Kadınların yaşam süreleri her geçen gün biraz daha uzuyor ve daha uzun süren bir hayatla birlikte ‘sağlıklı yaşlanma’ kavramı ortaya çıkıyor. Yani, günden güne eriyen hatta kırılan kemiklerle sızlanarak sürüp giden bir yaşlılık herkesi ürkütüyor. Türkiye’de menopoz ve osteoporoz hakkında kadınları bilinçlendirmeye yönelik gerek şahsen gerek kurucusu ve başkanı olduğu Türkiye Menopoz ve Osteoporoz Derneği aracılığıyla birçok etkinlik düzenleyen Prof. Dr. Erdoğan Ertüngealp, Lily İlaç’ın düzenlediği bir bilgilendirme toplantısında kadınlara sağlıklı yaşlanmanın ipuçlarını verdi.

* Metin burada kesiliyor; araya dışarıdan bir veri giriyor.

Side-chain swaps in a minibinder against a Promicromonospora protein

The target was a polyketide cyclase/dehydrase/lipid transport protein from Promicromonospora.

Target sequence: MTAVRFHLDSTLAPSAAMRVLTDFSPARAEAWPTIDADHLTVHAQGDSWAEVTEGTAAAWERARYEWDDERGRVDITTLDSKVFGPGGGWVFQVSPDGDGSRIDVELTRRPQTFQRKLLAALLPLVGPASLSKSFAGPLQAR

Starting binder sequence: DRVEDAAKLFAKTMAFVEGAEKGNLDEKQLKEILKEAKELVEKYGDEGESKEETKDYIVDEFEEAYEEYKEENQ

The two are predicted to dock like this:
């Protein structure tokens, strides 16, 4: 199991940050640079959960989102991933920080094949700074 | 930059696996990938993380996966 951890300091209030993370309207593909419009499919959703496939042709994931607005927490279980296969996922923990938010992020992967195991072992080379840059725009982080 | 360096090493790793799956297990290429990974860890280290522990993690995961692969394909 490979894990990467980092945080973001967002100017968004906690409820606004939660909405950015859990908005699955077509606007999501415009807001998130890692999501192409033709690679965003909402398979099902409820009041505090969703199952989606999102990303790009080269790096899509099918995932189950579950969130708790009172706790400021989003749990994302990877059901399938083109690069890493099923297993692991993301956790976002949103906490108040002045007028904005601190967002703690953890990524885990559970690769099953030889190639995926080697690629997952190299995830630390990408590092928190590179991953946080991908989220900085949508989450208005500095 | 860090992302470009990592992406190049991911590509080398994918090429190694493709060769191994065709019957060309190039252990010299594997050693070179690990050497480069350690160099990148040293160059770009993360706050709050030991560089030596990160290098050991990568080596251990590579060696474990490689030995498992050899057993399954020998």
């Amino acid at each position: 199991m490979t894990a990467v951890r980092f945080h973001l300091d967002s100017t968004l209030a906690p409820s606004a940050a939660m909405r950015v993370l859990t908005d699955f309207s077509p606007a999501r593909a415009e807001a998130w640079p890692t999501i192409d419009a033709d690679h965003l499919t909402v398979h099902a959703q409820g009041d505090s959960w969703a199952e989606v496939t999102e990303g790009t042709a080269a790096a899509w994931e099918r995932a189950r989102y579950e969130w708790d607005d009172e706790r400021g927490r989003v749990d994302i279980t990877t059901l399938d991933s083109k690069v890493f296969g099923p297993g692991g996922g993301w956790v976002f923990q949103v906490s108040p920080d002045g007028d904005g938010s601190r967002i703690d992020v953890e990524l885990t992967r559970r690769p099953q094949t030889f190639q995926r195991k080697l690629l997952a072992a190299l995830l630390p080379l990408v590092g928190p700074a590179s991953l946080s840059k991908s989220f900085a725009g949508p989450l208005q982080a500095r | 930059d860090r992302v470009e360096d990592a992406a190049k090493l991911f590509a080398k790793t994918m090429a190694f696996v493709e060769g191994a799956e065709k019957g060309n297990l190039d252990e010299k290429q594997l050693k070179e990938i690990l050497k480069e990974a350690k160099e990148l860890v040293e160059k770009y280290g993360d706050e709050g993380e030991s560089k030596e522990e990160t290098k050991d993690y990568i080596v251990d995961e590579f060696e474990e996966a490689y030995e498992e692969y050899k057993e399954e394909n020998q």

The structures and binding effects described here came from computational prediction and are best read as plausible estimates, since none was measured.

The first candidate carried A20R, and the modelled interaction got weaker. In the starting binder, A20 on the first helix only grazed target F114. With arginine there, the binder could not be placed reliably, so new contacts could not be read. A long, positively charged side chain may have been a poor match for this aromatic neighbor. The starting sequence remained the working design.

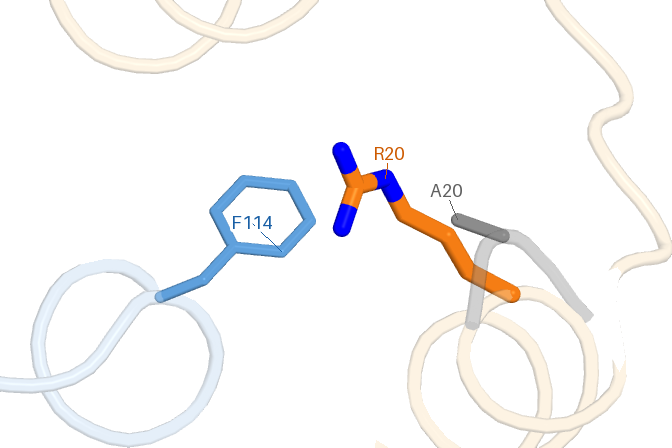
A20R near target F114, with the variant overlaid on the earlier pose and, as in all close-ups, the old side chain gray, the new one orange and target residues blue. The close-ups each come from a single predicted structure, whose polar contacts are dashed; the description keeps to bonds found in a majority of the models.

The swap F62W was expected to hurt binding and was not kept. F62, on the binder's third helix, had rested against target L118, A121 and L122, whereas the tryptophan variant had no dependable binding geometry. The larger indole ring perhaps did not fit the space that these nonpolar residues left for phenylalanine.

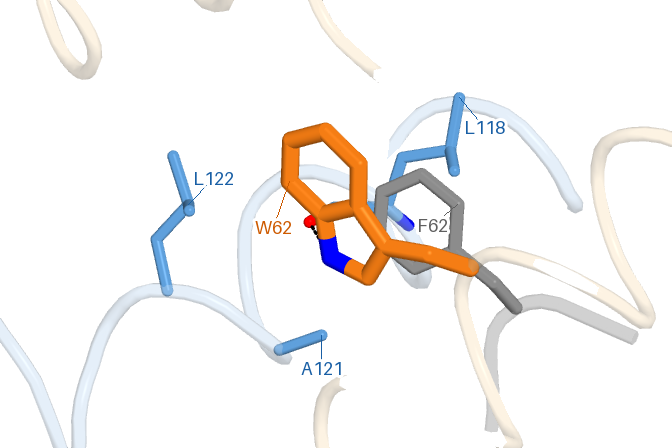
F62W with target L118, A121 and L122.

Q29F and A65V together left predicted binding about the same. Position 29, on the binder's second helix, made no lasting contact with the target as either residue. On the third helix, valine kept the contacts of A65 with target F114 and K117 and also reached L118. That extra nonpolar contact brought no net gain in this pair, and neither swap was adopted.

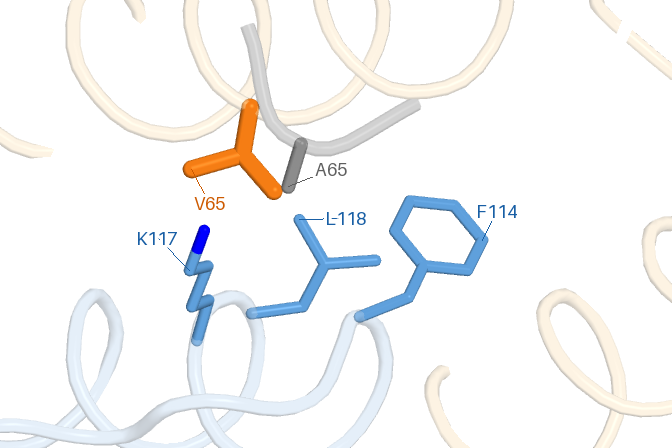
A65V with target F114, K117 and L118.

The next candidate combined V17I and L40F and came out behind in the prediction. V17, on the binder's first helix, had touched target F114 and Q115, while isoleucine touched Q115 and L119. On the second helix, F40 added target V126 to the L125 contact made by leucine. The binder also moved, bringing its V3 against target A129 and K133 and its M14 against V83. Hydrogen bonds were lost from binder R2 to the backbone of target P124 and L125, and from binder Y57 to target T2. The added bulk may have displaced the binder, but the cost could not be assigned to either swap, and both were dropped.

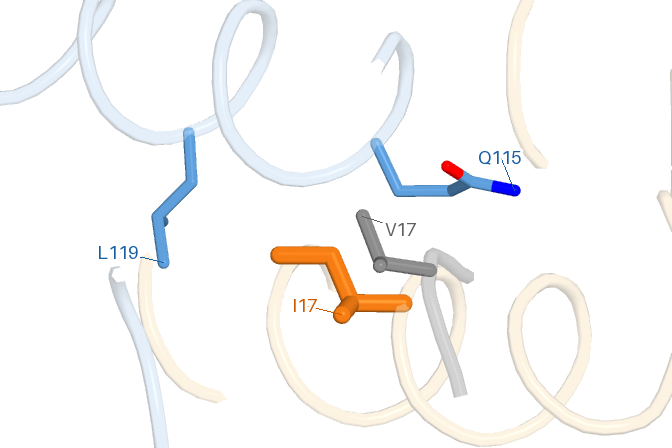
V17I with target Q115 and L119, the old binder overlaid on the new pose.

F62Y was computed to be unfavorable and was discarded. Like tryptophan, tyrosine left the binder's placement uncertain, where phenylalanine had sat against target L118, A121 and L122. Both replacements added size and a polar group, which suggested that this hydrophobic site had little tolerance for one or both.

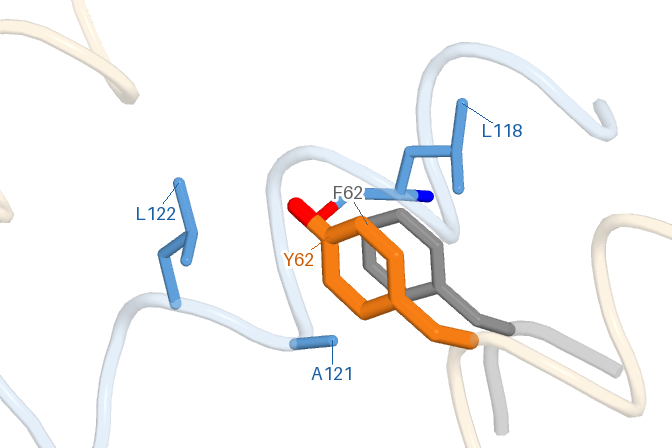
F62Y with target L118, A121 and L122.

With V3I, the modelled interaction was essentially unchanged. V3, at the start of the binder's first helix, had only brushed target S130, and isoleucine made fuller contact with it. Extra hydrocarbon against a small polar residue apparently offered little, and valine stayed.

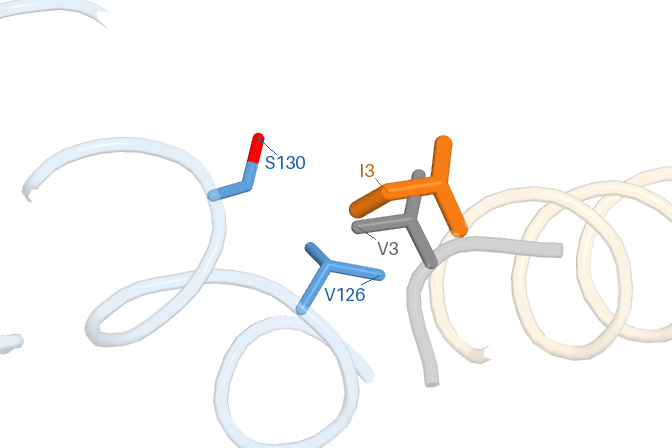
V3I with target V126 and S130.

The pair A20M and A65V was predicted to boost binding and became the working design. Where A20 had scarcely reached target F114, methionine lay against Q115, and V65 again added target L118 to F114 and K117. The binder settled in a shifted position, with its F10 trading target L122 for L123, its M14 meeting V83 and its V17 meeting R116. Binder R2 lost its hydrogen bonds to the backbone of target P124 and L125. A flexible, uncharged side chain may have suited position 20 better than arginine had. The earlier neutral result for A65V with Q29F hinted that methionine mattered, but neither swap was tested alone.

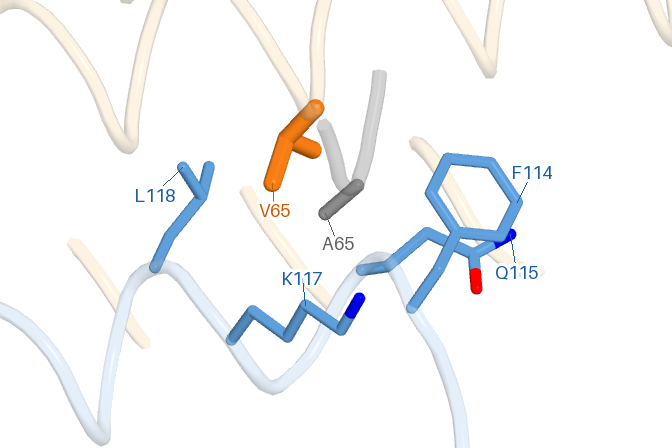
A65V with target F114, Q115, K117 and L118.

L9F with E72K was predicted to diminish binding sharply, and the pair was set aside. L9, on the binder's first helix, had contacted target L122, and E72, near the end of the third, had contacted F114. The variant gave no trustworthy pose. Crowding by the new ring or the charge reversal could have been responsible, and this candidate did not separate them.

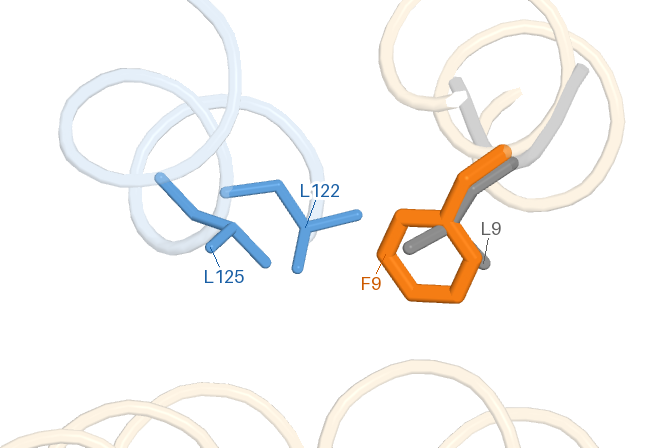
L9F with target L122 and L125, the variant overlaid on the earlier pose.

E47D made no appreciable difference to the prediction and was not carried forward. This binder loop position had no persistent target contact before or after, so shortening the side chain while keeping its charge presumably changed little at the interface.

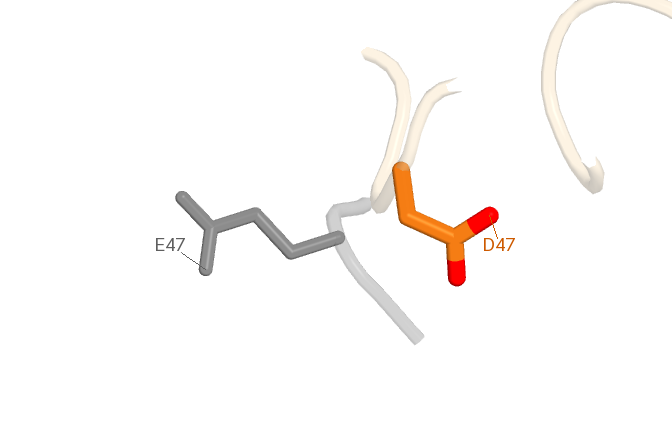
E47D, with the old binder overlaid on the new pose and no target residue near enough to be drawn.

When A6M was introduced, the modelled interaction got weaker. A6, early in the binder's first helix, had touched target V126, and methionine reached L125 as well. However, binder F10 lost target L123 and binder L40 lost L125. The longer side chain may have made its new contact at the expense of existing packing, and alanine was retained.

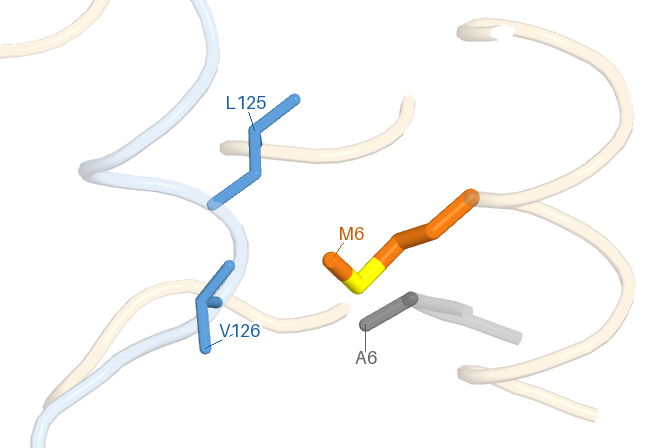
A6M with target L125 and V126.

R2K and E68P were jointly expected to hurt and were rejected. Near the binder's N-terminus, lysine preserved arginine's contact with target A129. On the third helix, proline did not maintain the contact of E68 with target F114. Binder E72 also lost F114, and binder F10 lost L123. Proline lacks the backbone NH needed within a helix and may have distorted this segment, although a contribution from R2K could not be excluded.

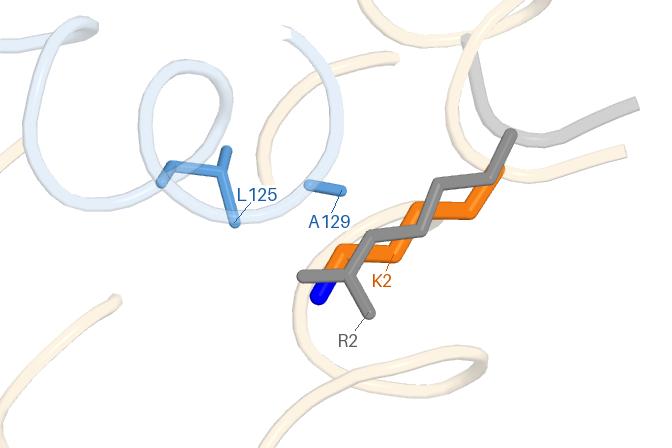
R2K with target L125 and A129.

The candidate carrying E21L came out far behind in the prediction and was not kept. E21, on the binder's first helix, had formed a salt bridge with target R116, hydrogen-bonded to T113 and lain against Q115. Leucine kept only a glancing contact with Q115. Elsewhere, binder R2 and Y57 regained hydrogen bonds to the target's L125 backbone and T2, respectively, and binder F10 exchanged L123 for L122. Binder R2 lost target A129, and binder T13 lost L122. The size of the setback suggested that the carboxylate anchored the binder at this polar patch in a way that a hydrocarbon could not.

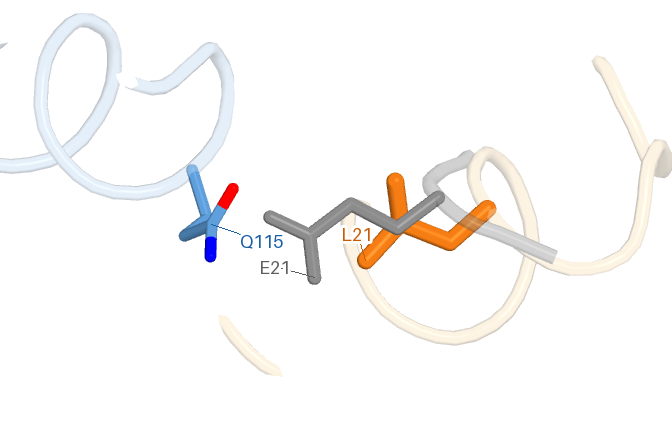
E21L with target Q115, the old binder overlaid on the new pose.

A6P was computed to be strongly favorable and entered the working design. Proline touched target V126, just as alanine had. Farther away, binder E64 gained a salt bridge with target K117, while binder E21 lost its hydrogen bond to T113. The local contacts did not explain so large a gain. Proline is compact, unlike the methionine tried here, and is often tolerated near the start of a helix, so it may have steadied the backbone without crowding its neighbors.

Dünya Sağlık Örgütü’nün yaptığı bir araştırmaya göre, 2030 yılında 1 milyar 250 bin kadın 30 yaşın üstünde olacak. Bu da demek oluyor ki; Cahit Sıtkı’nın ünlü şiirindeki ‘Yaş otuz beş, yolun yarısıdır artık’ mısraı ‘Yaş elli…’ diye başlayacak. “Teknolojinin tüm çabası yaşam kalitesini artırmak. Menopozla birlikte kadınların yüzde 75’inde görülen ateş basması, sinirlilik, uykusuzluk, gerginlik, unutkanlık, ağlama nöbetleri 70’li yıllarda yaygınlaşmaya başlayan östrojen desteğiyle artık tedavi ediliyor.”diyen Prof. Dr. Ertüngealp, östrojen tedavisinin gizli risklerini önleyecek alternatif yöntemlere de sahip olduklarını söylüyor.
Yaşam Kalitenizi Artırın
Kadınların yaşam kalitelerini artırmak için sadece medikal yöntemleri değil nonmedikal (medikal olmayan) yöntemleri de kullanmaları gerektiğine inanan Prof. Dr. Ertüngealp şöyle diyor:
“Anneannem 60 yaşına geldiğinde pencerenin önüne oturup örgü örüyordu; çünkü artık yaşlandığına ve işe yaramayacağına inanmıştı. Oysa şimdi bu yaştaki kadınlar başbakan ya da genel müdür olarak çalışabiliyorlar. Kadınların vücutlarında 35 yaşına kadar yapım fazla, yıkım az oluyor. 35 yaşına kadar kemik yapımı ne kadar üst düzeye getirilirse menopoz dönemindeki kırıklar o kadar az olacaktır.”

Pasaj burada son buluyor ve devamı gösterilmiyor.